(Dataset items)

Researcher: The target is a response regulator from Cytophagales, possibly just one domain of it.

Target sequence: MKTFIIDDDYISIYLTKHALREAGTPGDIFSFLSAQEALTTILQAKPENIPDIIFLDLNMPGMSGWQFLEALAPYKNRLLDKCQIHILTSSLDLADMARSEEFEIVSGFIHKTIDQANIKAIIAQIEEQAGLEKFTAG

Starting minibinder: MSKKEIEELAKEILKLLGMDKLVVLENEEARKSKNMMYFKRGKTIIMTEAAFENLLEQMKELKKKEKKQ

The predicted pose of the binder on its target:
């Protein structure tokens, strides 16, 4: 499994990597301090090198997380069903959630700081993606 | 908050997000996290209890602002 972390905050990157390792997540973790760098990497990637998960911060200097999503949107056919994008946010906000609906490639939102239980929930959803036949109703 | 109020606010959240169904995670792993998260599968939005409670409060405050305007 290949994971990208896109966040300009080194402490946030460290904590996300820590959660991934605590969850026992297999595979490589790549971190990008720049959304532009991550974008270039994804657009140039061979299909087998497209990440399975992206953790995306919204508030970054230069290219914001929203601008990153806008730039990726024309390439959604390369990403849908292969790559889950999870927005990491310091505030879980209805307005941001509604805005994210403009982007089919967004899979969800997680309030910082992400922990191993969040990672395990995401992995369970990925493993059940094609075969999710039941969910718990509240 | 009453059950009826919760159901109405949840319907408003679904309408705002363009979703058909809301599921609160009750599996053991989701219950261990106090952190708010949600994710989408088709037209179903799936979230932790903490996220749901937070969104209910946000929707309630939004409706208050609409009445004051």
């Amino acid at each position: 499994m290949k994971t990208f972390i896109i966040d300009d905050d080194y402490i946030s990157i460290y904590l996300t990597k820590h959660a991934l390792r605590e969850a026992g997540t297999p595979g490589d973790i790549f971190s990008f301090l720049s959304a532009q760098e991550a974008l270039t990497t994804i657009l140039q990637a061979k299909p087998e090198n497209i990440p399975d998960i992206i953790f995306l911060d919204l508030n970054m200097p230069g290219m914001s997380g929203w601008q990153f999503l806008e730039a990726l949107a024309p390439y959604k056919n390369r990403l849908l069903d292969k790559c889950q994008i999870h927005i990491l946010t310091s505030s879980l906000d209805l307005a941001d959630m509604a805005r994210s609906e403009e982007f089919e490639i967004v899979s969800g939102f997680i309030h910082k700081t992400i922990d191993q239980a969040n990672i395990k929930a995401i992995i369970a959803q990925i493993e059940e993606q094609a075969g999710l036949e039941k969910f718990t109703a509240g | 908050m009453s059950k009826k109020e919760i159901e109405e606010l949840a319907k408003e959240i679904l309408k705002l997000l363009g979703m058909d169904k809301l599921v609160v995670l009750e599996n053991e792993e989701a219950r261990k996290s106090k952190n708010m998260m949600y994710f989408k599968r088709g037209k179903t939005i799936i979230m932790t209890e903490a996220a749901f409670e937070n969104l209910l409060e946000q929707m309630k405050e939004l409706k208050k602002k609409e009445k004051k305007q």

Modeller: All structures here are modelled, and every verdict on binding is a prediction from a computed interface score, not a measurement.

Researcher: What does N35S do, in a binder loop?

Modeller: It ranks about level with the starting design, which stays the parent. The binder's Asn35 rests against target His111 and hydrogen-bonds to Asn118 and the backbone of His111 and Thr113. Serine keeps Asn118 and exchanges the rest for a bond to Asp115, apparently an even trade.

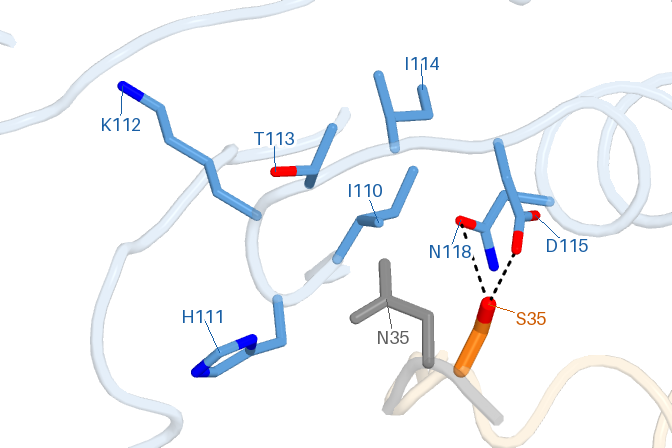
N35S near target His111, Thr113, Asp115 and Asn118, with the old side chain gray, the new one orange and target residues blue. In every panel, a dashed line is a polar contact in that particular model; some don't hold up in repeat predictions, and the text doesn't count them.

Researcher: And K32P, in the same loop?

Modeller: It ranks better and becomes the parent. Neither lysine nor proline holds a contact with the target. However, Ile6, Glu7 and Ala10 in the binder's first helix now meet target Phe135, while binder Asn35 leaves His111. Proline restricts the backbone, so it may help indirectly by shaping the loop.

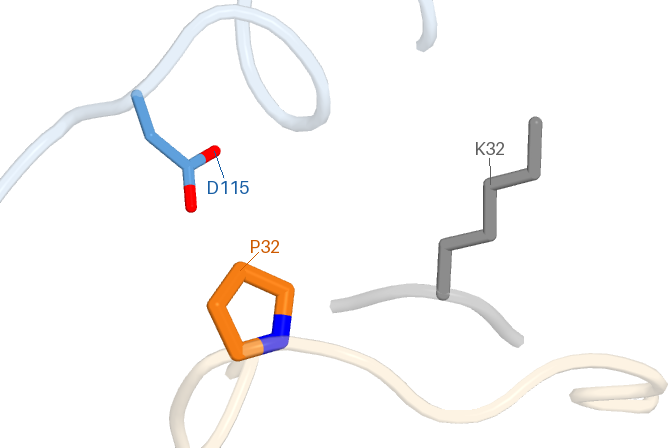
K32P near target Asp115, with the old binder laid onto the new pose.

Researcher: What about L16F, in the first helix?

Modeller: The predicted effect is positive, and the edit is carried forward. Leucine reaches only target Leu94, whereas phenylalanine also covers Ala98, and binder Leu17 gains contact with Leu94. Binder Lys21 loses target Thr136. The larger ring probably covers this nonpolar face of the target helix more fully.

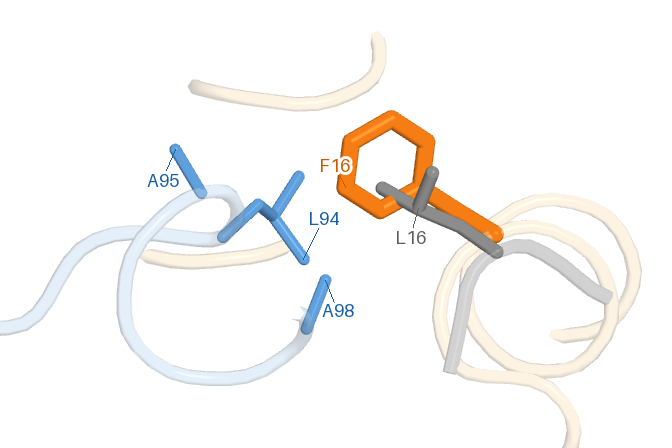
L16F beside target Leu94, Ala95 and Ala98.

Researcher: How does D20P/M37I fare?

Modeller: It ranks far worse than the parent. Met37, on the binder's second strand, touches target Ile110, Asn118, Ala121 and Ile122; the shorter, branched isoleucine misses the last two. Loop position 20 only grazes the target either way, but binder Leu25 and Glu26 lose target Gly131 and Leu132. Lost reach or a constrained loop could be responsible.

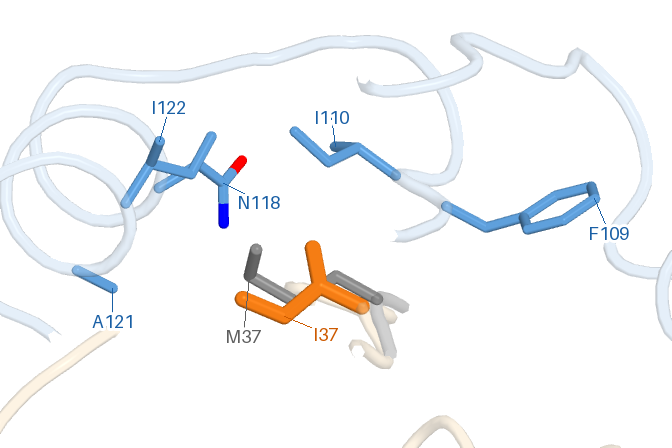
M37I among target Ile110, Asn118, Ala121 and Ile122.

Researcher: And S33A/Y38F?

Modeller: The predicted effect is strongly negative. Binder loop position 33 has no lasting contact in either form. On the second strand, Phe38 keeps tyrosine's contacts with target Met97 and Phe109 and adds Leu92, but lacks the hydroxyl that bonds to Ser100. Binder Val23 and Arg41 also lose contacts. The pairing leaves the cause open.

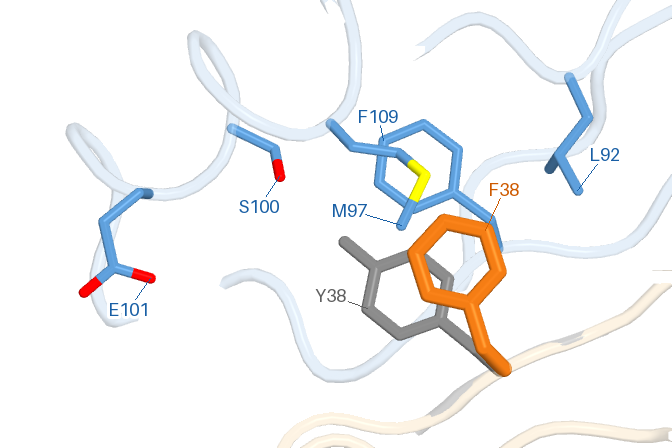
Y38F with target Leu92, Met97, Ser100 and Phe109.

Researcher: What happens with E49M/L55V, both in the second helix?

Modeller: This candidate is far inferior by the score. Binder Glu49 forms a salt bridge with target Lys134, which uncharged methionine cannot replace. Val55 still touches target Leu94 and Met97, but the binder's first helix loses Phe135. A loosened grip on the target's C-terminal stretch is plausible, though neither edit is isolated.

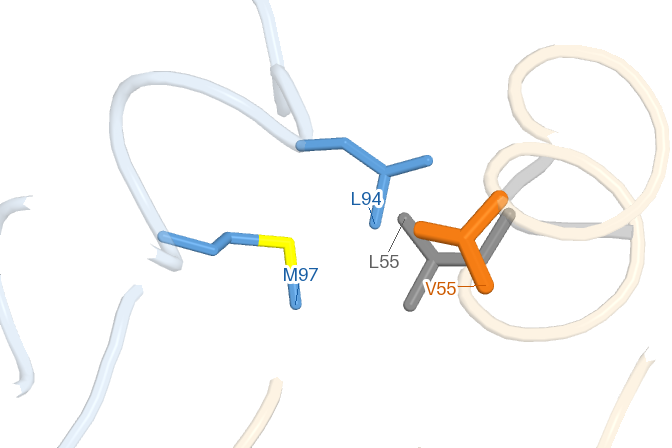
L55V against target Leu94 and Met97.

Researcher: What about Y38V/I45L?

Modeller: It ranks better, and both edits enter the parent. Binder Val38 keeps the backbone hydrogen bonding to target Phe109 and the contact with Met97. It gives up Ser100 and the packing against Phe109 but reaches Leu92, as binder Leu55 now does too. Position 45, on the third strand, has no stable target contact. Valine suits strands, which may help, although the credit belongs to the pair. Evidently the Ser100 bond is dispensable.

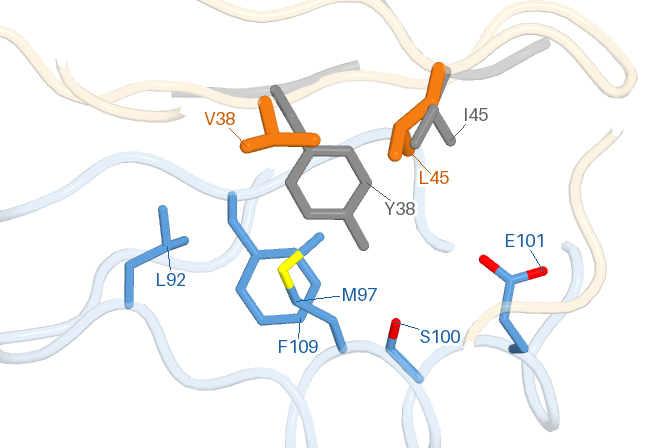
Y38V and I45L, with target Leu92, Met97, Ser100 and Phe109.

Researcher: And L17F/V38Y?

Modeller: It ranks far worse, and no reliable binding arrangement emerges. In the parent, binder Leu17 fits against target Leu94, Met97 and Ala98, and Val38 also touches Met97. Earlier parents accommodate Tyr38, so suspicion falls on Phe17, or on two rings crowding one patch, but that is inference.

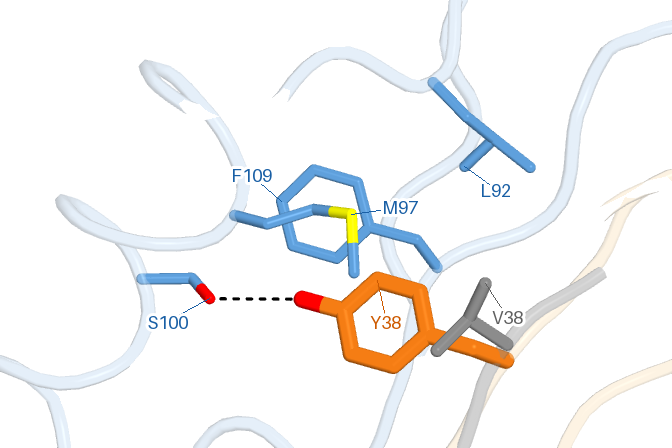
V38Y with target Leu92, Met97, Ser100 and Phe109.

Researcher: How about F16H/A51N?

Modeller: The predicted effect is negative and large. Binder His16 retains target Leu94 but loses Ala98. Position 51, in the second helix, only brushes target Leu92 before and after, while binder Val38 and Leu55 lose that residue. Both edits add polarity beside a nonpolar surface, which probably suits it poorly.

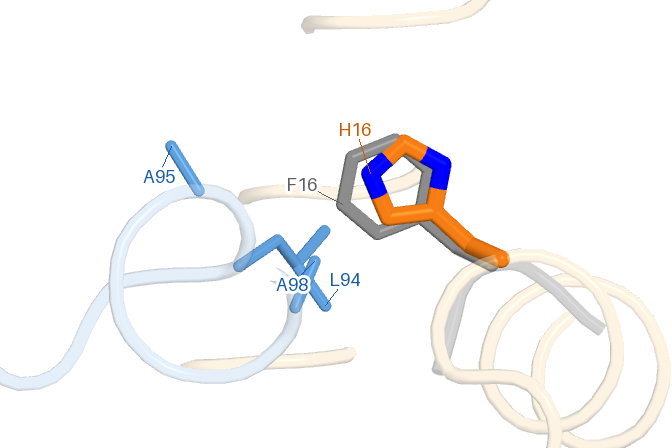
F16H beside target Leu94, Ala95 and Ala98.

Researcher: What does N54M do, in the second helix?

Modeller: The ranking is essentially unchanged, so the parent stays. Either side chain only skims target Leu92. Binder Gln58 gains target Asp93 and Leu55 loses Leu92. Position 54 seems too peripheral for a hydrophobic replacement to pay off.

**EXERCISE DETAILS**
Return exactly the stretch above whose first line contains "Modeller: The predicted effect is strongly" and whose last line contains "Researcher: What about Y38V/I45L?", and nothing outside it. The pictures should not appear.

**EXERCISE SOLUTION**
Modeller: The predicted effect is strongly negative. Binder loop position 33 has no lasting contact in either form. On the second strand, Phe38 keeps tyrosine's contacts with target Met97 and Phe109 and adds Leu92, but lacks the hydroxyl that bonds to Ser100. Binder Val23 and Arg41 also lose contacts. The pairing leaves the cause open.

Y38F with target Leu92, Met97, Ser100 and Phe109.

Researcher: What happens with E49M/L55V, both in the second helix?

Modeller: This candidate is far inferior by the score. Binder Glu49 forms a salt bridge with target Lys134, which uncharged methionine cannot replace. Val55 still touches target Leu94 and Met97, but the binder's first helix loses Phe135. A loosened grip on the target's C-terminal stretch is plausible, though neither edit is isolated.

L55V against target Leu94 and Met97.

Researcher: What about Y38V/I45L?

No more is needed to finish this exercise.